■ About this task:
Repeat only the lines below that run from the line with "## Variant 4: S36A/D44K" to the line with "structure tokens, strides", ends included; skip every picture.

■ Records shown:
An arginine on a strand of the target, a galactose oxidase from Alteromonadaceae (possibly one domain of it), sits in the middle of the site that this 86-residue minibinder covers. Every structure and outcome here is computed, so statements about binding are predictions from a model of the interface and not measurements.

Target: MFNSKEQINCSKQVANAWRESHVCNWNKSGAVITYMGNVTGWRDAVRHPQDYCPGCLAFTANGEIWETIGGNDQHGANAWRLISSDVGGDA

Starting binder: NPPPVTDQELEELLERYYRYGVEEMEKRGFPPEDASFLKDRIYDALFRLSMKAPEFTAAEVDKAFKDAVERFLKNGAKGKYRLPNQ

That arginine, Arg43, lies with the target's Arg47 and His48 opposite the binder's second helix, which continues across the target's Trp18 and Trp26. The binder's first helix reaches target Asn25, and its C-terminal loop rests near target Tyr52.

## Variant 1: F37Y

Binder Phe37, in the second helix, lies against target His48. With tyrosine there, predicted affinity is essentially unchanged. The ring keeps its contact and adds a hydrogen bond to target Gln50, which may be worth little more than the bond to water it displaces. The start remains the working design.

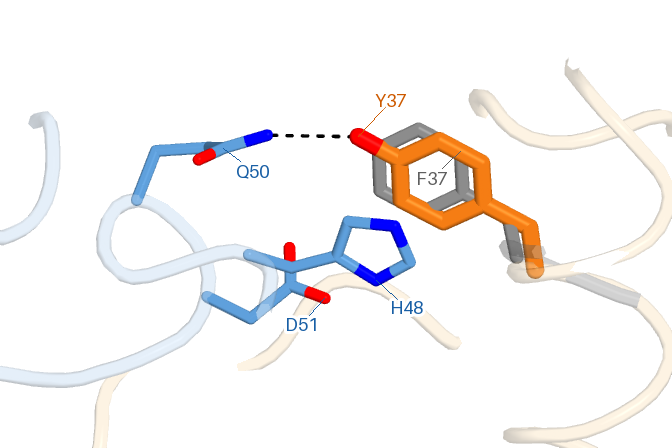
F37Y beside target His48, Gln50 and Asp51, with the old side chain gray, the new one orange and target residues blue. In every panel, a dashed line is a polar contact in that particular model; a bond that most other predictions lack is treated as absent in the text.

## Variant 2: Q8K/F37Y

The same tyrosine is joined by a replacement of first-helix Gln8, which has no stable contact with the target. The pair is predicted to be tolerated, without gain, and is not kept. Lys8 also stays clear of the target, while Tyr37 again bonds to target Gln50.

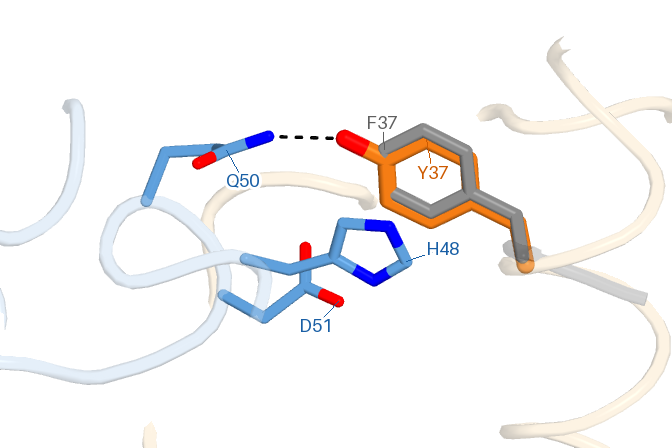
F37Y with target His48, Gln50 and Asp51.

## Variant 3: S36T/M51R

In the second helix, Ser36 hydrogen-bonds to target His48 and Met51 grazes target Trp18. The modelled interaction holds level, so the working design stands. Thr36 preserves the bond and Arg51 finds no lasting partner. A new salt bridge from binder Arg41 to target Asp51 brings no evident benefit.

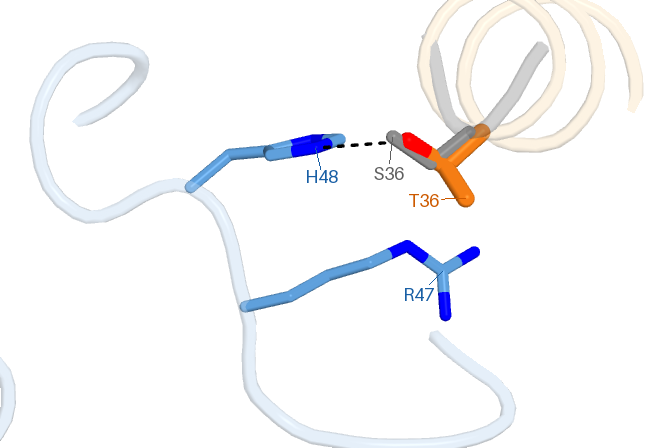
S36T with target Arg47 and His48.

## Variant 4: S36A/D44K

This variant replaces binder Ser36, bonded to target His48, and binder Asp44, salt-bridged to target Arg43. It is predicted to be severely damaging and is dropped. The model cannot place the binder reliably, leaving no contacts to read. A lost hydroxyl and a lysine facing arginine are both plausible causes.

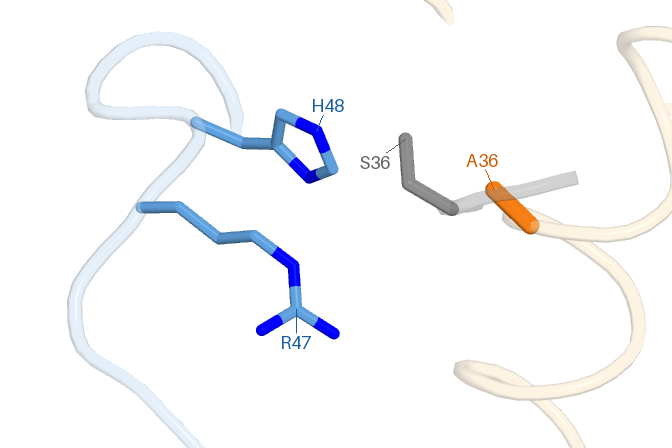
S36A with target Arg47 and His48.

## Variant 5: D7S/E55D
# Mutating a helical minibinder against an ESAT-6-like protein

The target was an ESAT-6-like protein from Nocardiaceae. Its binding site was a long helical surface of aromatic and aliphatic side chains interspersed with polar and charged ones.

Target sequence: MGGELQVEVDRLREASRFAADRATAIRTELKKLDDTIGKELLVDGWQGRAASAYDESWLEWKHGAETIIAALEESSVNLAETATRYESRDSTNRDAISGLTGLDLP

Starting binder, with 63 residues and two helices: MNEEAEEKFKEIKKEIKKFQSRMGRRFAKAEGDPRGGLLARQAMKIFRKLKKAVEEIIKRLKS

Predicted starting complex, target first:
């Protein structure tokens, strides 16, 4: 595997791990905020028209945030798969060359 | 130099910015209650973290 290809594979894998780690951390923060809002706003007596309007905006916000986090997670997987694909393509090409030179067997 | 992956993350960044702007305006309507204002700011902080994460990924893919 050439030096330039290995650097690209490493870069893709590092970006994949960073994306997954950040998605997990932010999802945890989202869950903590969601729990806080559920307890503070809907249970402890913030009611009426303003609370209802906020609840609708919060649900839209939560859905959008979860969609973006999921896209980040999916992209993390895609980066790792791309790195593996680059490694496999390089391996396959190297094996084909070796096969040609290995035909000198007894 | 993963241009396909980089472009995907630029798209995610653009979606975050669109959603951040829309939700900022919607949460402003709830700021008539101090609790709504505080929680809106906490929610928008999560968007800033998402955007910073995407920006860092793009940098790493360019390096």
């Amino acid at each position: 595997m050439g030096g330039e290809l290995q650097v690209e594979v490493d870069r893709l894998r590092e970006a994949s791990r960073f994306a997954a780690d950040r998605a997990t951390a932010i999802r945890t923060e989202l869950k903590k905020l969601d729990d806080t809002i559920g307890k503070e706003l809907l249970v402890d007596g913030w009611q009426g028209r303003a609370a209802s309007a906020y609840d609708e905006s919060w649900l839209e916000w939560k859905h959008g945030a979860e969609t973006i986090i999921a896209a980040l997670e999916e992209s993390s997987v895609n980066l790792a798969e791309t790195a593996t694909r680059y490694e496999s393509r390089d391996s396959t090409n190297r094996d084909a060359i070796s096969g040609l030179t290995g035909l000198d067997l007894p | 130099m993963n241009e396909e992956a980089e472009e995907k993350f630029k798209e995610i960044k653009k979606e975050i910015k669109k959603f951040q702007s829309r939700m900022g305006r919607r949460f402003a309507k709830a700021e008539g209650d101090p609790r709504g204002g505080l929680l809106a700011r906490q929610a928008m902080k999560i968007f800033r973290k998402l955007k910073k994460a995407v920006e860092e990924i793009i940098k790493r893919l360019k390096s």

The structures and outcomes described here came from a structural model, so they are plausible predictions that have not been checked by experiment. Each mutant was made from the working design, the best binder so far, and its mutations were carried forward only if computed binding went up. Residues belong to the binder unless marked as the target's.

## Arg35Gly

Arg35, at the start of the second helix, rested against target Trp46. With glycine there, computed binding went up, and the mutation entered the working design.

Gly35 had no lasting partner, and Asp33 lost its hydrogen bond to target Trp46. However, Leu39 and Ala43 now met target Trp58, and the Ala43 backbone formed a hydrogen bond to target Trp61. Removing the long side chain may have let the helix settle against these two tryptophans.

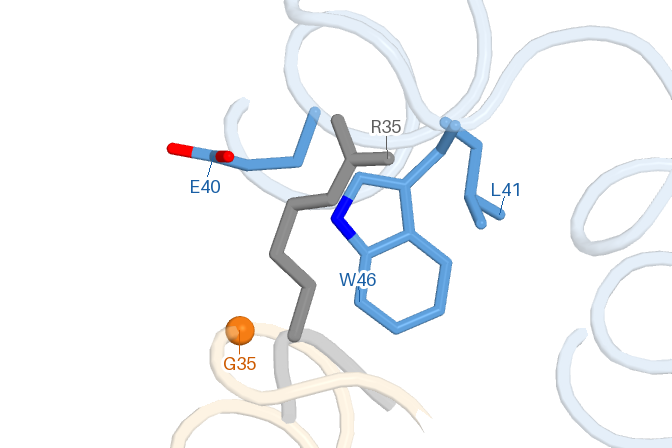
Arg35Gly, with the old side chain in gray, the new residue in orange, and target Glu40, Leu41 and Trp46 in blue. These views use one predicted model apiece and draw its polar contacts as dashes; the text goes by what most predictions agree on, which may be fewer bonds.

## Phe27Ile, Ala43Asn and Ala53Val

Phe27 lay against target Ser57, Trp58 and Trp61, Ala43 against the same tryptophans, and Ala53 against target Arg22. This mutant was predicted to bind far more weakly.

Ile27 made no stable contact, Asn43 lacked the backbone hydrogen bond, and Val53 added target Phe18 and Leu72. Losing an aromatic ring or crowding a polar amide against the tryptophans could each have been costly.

■ Task result:
## Variant 4: S36A/D44K

This variant replaces binder Ser36, bonded to target His48, and binder Asp44, salt-bridged to target Arg43. It is predicted to be severely damaging and is dropped. The model cannot place the binder reliably, leaving no contacts to read. A lost hydroxyl and a lysine facing arginine are both plausible causes.

S36A with target Arg47 and His48.

## Variant 5: D7S/E55D
# Mutating a helical minibinder against an ESAT-6-like protein

The target was an ESAT-6-like protein from Nocardiaceae. Its binding site was a long helical surface of aromatic and aliphatic side chains interspersed with polar and charged ones.

Target sequence: MGGELQVEVDRLREASRFAADRATAIRTELKKLDDTIGKELLVDGWQGRAASAYDESWLEWKHGAETIIAALEESSVNLAETATRYESRDSTNRDAISGLTGLDLP

Starting binder, with 63 residues and two helices: MNEEAEEKFKEIKKEIKKFQSRMGRRFAKAEGDPRGGLLARQAMKIFRKLKKAVEEIIKRLKS

Predicted starting complex, target first:
């Protein structure tokens, strides 16, 4: 595997791990905020028209945030798969060359 | 130099910015209650973290 290809594979894998780690951390923060809002706003007596309007905006916000986090997670997987694909393509090409030179067997 | 992956993350960044702007305006309507204002700011902080994460990924893919 050439030096330039290995650097690209490493870069893709590092970006994949960073994306997954950040998605997990932010999802945890989202869950903590969601729990806080559920307890503070809907249970402890913030009611009426303003609370209802906020609840609708919060649900839209939560859905959008979860969609973006999921896209980040999916992209993390895609980066790792791309790195593996680059490694496999390089391996396959190297094996084909070796096969040609290995035909000198007894 | 993963241009396909980089472009995907630029798209995610653009979606975050669109959603951040829309939700900022919607949460402003709830700021008539101090609790709504505080929680809106906490929610928008999560968007800033998402955007910073995407920006860092793009940098790493360019390096």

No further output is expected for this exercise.